Perhaps the most harmful effect of prolonged stress is the chronically raised heart rate and blood pressure, a condition known as hypertension. The unceasing pressure on arteries that comes with hypertension can cause small tears in arterial walls, tears which then attract healing agents called macrophages or, more commonly, white blood cells. Mounds of these sticky clotting agents grow over the arterial injuries, and subsequently trap passing molecules, like fats and cholesterol.
Larger and larger plaques form, which can become calcified, a condition known as atherosclerosis, or hardening of the arteries. As the plaques grow and block arteries, they decrease blood flow to the heart itself, causing myocardial ischemia, or angina, a recurring pain in the chest. If the plaques become large enough they may break off, producing a thrombus, or clot, which then travels downstream to smaller and smaller arteries, and ends up blocking an artery to the heart, causing a heart attack, or an artery to the brain, causing a stroke.

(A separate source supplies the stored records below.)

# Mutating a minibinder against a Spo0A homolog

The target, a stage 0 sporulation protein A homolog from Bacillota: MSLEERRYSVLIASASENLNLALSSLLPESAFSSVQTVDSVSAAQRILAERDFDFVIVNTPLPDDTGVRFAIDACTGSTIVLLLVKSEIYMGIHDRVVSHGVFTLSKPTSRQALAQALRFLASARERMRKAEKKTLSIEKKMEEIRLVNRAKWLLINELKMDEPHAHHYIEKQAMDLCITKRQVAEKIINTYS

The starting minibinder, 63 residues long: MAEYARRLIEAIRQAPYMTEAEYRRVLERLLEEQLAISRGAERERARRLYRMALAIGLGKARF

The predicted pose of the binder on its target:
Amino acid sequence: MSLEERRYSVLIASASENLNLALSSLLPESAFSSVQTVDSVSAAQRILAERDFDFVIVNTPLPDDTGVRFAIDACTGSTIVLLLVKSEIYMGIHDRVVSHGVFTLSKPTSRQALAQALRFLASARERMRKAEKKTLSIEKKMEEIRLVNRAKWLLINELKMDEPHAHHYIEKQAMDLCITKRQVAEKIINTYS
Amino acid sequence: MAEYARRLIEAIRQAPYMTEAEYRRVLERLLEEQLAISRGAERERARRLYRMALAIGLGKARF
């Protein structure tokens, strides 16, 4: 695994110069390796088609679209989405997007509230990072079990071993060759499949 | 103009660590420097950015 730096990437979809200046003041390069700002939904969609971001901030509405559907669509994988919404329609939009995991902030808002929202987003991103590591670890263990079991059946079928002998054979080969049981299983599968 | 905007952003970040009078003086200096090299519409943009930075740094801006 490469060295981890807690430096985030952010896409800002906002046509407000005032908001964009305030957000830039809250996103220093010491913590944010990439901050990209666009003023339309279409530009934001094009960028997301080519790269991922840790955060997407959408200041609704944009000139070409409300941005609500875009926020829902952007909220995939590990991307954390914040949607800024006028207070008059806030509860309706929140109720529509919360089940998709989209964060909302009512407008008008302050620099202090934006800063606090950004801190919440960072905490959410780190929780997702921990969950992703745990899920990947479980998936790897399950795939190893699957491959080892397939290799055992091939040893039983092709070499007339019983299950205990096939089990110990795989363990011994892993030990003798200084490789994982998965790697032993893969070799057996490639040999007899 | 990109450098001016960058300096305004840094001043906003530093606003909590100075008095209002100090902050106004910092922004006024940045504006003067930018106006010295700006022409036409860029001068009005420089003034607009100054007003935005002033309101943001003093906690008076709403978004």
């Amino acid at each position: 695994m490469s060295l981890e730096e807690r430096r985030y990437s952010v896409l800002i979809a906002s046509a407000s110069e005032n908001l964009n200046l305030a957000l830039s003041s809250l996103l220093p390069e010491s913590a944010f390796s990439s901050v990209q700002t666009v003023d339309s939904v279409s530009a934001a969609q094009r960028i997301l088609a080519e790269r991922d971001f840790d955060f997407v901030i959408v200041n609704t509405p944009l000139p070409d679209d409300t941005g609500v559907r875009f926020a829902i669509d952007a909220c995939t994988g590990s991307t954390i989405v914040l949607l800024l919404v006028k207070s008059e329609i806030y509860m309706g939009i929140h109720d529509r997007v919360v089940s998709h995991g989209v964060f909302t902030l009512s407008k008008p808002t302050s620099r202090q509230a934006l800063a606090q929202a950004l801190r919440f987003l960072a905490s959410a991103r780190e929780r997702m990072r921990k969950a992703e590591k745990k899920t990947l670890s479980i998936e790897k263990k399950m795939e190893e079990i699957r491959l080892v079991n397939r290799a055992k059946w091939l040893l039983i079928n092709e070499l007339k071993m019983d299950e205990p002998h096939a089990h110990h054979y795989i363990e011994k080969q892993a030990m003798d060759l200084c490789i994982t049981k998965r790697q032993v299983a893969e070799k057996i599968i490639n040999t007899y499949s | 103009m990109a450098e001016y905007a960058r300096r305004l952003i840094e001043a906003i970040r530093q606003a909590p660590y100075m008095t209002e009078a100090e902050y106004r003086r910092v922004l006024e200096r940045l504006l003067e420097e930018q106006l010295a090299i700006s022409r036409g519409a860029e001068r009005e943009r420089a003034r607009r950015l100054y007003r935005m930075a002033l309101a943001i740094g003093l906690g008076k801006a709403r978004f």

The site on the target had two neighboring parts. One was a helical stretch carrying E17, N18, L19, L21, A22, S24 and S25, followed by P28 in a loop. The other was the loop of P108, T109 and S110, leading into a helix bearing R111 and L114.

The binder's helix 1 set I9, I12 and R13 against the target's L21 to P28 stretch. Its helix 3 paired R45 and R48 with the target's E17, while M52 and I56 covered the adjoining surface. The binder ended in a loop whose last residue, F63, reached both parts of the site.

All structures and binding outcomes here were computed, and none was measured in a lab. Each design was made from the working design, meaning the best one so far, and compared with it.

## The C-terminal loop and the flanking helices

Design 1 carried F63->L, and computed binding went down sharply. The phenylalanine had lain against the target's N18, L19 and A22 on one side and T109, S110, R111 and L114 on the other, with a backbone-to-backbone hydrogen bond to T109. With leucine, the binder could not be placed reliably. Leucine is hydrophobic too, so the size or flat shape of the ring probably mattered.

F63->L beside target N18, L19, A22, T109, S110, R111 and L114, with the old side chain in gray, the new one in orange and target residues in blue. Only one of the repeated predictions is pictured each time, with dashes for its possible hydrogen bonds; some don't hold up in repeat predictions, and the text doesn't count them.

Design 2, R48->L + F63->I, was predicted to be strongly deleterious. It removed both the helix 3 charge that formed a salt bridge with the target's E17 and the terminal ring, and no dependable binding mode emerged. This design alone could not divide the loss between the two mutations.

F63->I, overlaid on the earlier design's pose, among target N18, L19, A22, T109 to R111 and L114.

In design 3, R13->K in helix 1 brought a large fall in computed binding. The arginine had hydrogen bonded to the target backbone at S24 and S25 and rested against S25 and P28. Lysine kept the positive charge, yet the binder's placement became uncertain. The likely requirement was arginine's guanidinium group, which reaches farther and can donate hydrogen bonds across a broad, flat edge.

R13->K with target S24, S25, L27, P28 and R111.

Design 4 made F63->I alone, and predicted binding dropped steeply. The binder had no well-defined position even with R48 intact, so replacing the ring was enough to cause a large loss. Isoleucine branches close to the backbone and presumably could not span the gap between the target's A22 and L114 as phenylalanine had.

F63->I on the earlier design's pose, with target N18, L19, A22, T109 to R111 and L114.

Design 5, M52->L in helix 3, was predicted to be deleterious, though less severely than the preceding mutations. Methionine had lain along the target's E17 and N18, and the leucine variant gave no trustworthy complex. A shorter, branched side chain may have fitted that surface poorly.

As the economic crisis deepens, cortisol’s catabolic effects add to the problems created by high blood pressure. Insulin, which normally withdraws glucose from our blood for storage in cells, has been inhibited for months now, so high levels of glucose and low-density lipoproteins, the so-called bad cholesterol, course through traders’ arteries. Muscles as well get broken down for their nutrients, and the resulting amino acids and glucose circulate needlessly in the blood, looking for an outlet in demanding physical struggle.
Our stress response is designed to fuel a muscular effort, yet the stress most of us now face is largely psychological and social, and we endure it sitting in a chair. The unused glucose ends up being deposited around the waist as fat, the type of fat deposit posing the greatest risk for heart disease. At the extreme, stressed individuals, with elevated glucose and inhibited insulin, can become susceptible to abdominal obesity and type 2 diabetes. Patients suffering from Cushing’s syndrome epitomise the change in body shape, having atrophied arm and leg muscles and fat build-up on the torso, neck and face, making them appear much like an apple on toothpicks. A year into the financial crisis, the testosterone-ripped iron men of the bull market start to look decidedly puffy.

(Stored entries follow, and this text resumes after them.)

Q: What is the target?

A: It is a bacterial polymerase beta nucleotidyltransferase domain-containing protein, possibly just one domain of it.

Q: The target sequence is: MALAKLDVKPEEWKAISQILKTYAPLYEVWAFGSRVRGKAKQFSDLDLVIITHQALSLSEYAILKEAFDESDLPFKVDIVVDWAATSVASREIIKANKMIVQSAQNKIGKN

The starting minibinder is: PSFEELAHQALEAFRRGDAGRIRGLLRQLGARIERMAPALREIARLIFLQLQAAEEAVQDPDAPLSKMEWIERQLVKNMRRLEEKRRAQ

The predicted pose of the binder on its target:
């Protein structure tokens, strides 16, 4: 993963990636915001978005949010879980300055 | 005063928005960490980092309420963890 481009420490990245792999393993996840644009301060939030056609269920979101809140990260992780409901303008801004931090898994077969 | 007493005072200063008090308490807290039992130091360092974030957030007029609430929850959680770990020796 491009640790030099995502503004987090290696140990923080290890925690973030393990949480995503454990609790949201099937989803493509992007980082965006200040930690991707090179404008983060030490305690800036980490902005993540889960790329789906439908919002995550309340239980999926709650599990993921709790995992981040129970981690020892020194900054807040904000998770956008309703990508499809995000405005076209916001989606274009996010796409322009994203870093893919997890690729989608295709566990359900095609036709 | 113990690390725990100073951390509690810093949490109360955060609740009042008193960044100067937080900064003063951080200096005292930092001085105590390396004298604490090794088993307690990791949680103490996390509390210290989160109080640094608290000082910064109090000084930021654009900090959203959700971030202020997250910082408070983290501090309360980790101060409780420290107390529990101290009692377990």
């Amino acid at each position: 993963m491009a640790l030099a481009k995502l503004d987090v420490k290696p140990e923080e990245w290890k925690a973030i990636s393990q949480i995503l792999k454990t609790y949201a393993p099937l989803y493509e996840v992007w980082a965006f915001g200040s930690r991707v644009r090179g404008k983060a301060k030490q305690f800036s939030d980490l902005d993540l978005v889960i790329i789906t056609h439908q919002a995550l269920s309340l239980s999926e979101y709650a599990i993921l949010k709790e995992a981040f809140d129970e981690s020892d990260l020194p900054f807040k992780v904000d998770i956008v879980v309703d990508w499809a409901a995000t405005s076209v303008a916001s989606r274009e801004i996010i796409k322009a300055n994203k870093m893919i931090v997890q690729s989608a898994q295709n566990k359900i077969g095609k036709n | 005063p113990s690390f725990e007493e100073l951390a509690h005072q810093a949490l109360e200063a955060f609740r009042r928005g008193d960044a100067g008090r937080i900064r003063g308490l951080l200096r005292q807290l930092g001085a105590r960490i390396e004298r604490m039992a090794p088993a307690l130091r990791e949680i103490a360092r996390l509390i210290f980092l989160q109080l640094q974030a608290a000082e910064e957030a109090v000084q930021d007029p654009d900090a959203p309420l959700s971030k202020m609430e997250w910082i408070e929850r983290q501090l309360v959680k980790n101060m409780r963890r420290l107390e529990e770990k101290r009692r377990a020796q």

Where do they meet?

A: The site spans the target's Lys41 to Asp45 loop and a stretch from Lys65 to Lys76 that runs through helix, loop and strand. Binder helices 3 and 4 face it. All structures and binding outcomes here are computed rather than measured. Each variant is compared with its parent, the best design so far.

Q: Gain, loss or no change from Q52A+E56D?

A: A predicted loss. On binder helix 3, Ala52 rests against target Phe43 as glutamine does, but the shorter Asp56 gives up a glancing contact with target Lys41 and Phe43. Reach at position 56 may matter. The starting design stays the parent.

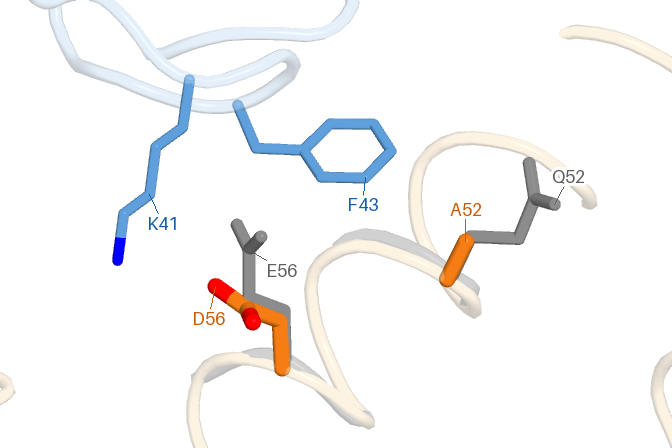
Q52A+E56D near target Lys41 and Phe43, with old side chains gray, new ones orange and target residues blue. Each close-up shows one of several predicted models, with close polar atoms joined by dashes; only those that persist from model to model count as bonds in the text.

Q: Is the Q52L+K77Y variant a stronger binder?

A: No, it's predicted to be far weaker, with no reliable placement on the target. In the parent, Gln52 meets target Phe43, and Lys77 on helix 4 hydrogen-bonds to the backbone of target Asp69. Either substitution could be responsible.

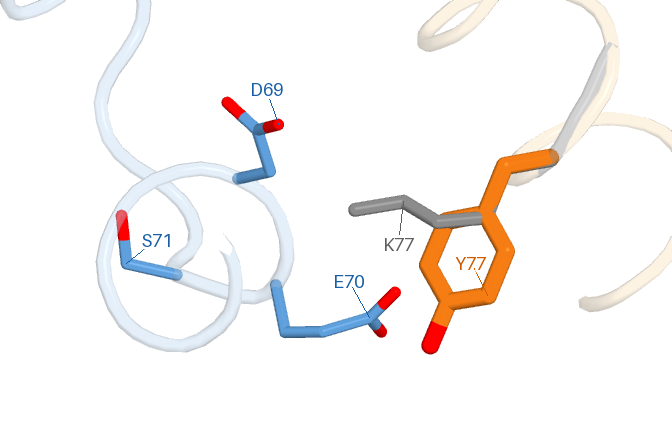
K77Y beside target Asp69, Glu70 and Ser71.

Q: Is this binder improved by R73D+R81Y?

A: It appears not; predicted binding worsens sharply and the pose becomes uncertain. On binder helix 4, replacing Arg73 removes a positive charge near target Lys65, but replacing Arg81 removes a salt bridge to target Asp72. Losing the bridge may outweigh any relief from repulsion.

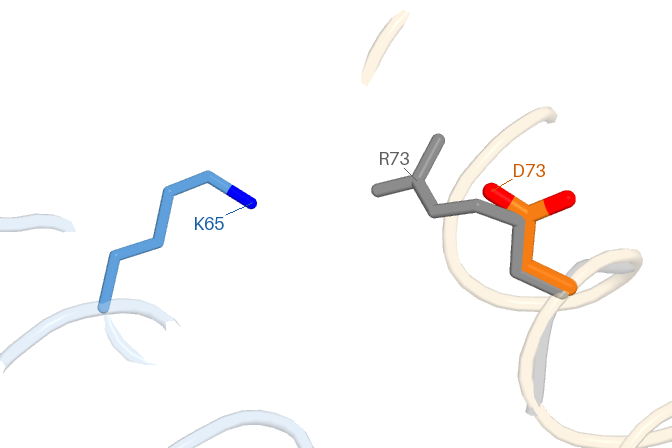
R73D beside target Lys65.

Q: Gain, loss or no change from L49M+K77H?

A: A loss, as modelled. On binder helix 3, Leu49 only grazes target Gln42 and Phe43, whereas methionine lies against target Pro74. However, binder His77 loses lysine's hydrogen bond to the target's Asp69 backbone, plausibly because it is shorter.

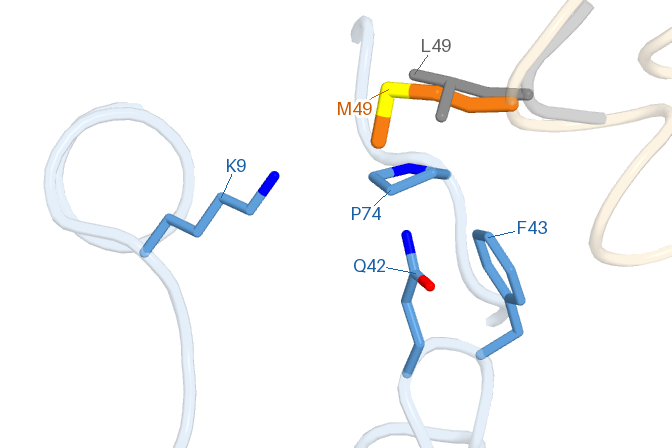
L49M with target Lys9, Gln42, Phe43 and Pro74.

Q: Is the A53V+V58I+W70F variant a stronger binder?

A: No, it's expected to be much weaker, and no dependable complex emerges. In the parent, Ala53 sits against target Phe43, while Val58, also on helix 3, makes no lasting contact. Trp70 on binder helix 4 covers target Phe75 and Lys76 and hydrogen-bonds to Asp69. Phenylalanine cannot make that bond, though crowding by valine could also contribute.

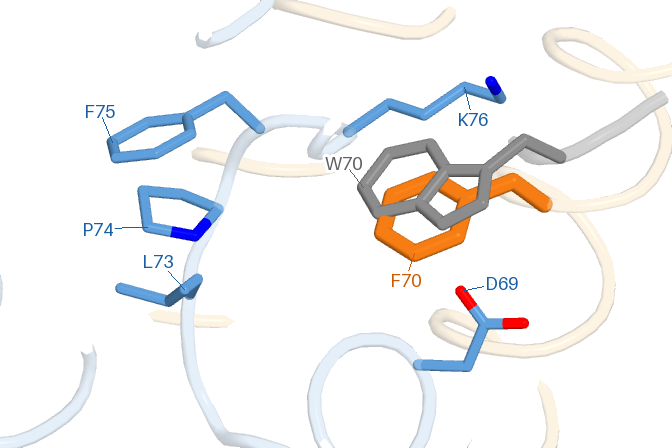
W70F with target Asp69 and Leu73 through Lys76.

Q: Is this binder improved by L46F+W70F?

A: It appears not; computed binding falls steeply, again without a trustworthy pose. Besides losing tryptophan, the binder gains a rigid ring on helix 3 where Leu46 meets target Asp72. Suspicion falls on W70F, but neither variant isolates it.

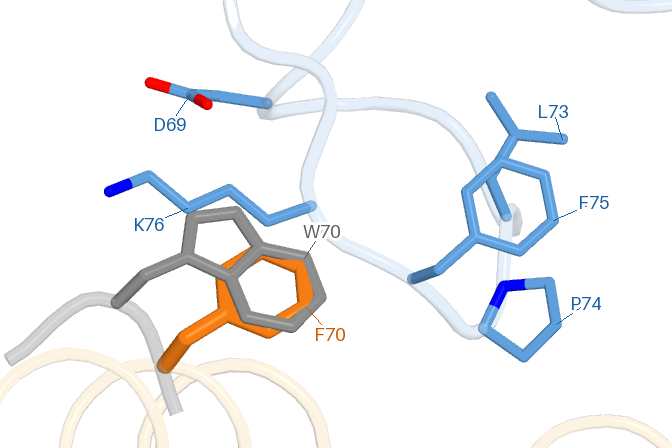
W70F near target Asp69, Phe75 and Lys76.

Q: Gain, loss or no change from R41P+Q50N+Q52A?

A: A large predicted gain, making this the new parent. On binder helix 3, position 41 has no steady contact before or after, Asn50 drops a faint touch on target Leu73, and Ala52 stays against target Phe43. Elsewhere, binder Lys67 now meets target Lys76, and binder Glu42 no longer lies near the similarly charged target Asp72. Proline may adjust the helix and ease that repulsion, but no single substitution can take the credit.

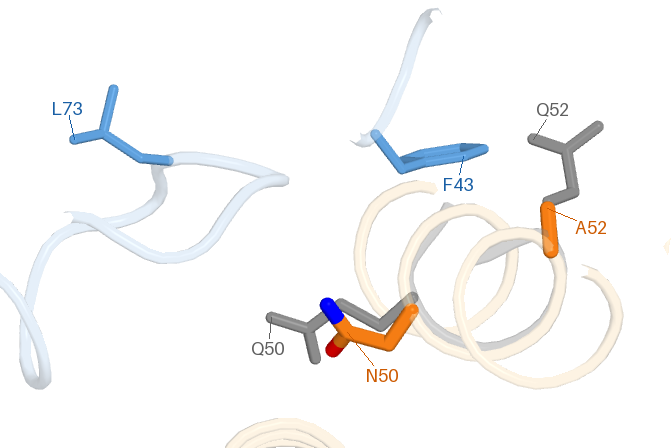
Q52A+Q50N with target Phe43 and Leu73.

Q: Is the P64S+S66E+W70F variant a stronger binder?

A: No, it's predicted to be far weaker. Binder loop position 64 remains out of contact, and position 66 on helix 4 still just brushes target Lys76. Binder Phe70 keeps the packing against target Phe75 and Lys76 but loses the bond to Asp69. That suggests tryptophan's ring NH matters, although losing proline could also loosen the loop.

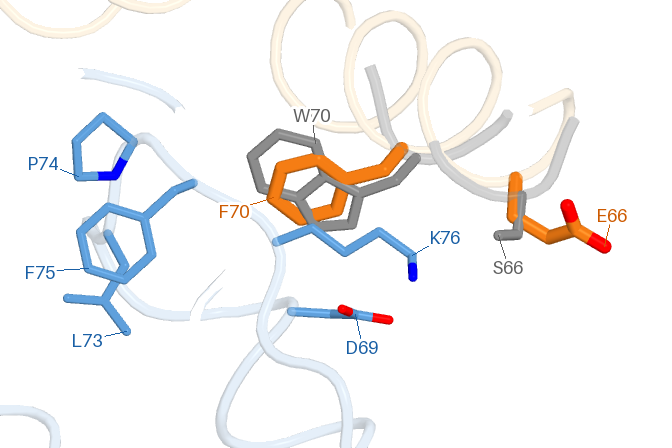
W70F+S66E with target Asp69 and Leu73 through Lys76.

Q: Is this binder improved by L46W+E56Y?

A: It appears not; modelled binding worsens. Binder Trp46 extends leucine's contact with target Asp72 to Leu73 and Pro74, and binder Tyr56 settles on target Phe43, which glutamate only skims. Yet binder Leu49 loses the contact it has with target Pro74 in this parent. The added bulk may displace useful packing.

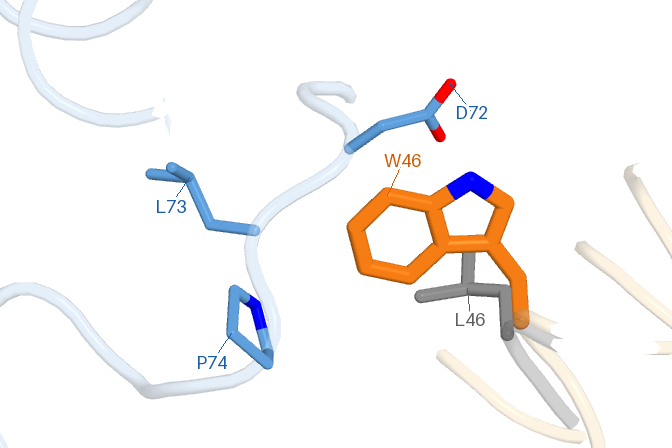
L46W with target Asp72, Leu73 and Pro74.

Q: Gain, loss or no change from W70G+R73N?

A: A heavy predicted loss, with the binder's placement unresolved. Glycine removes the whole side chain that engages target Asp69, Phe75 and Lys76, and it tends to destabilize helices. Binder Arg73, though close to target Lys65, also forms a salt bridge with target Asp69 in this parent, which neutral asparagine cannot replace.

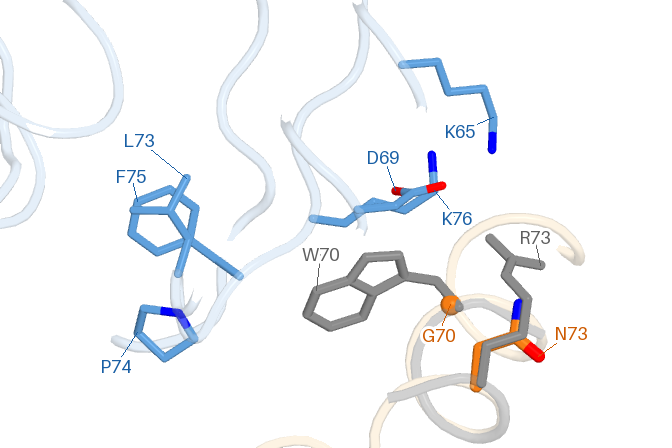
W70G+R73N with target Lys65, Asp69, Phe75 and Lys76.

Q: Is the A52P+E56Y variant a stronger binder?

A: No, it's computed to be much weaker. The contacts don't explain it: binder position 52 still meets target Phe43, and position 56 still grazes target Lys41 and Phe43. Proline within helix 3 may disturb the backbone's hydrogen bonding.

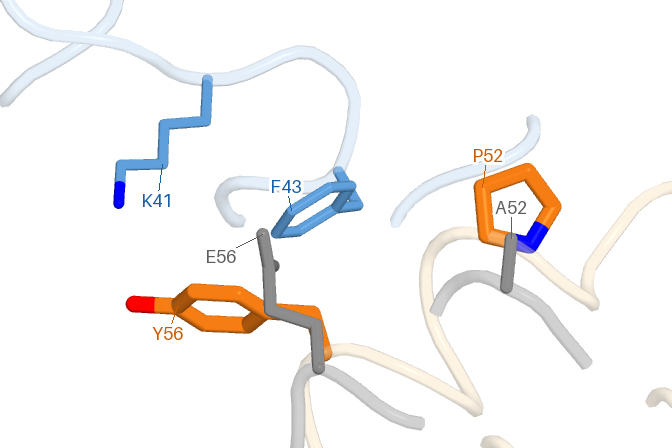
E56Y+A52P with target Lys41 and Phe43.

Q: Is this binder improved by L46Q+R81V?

In the myriad ways described here, the stress response, as it builds and ramifies over the course of weeks and months, worsens the credit crisis. The bodily response initiated to handle the stress feeds back on the brain, causing anxiety, fear and a tendency to see danger everywhere. By so doing, this steroid feedback loop, in which market losses and volatility lead to risk-aversion and to a further sell-off in the market, can exaggerate a bear market and turn it into a crash.
Body-brain interactions may thus shift risk preferences systematically across the business cycle, destabilising it. Economists and central bankers, such as Alan Greenspan, refer to an irrational pessimism upsetting the markets, just as John Maynard Keynes once spoke of the dimming of animal spirits. With the development of modern neuroscience and endocrinology we can begin to provide a scientific explanation for these colourful phrases: cortisol is the molecule of irrational pessimism.